[Task item] The output should be exactly the lines from the one containing "Student: What happens" through the last line of the records, and only those.

Stored records:
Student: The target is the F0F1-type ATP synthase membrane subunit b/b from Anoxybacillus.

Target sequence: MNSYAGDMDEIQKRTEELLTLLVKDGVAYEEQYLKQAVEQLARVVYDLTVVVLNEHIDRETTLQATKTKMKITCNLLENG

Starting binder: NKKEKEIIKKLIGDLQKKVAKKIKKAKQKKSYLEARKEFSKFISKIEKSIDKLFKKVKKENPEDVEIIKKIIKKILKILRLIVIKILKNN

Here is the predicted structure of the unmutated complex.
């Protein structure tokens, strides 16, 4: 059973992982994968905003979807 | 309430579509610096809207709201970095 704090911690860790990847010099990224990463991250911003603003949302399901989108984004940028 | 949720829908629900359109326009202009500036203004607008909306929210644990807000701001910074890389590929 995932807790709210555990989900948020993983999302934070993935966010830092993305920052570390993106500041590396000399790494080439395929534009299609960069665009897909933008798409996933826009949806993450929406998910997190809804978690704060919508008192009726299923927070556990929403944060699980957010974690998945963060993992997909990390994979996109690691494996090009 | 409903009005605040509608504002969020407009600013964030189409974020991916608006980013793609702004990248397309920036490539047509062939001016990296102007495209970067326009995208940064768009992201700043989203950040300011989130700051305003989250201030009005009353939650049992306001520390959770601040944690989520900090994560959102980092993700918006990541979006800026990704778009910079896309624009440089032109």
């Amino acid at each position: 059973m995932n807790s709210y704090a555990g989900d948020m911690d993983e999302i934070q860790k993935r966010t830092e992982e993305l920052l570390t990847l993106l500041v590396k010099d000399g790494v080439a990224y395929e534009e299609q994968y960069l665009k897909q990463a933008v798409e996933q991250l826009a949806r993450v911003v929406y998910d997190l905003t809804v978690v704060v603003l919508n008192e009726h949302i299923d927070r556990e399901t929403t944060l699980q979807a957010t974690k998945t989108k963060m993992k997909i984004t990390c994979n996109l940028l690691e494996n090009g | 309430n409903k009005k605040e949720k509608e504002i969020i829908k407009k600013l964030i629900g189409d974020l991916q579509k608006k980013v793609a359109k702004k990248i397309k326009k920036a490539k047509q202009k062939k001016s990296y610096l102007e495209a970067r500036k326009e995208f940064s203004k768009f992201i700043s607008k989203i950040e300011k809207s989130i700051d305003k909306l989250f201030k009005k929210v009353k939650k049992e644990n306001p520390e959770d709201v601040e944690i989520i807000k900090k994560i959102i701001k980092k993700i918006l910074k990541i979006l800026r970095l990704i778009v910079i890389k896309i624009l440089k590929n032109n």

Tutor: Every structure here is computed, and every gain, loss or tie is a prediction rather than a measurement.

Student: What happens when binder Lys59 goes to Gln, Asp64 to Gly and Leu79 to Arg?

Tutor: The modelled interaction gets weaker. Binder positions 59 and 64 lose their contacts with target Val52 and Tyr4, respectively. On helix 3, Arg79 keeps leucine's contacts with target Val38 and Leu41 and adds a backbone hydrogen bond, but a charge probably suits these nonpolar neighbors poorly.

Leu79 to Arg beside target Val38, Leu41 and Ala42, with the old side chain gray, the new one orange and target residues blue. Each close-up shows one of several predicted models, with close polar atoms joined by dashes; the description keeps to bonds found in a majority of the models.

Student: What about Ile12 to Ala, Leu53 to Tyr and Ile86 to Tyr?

[Task solution]
Student: What happens when binder Lys59 goes to Gln, Asp64 to Gly and Leu79 to Arg?

Tutor: The modelled interaction gets weaker. Binder positions 59 and 64 lose their contacts with target Val52 and Tyr4, respectively. On helix 3, Arg79 keeps leucine's contacts with target Val38 and Leu41 and adds a backbone hydrogen bond, but a charge probably suits these nonpolar neighbors poorly.

Leu79 to Arg beside target Val38, Leu41 and Ala42, with the old side chain gray, the new one orange and target residues blue. Each close-up shows one of several predicted models, with close polar atoms joined by dashes; the description keeps to bonds found in a majority of the models.

Student: What about Ile12 to Ala, Leu53 to Tyr and Ile86 to Tyr?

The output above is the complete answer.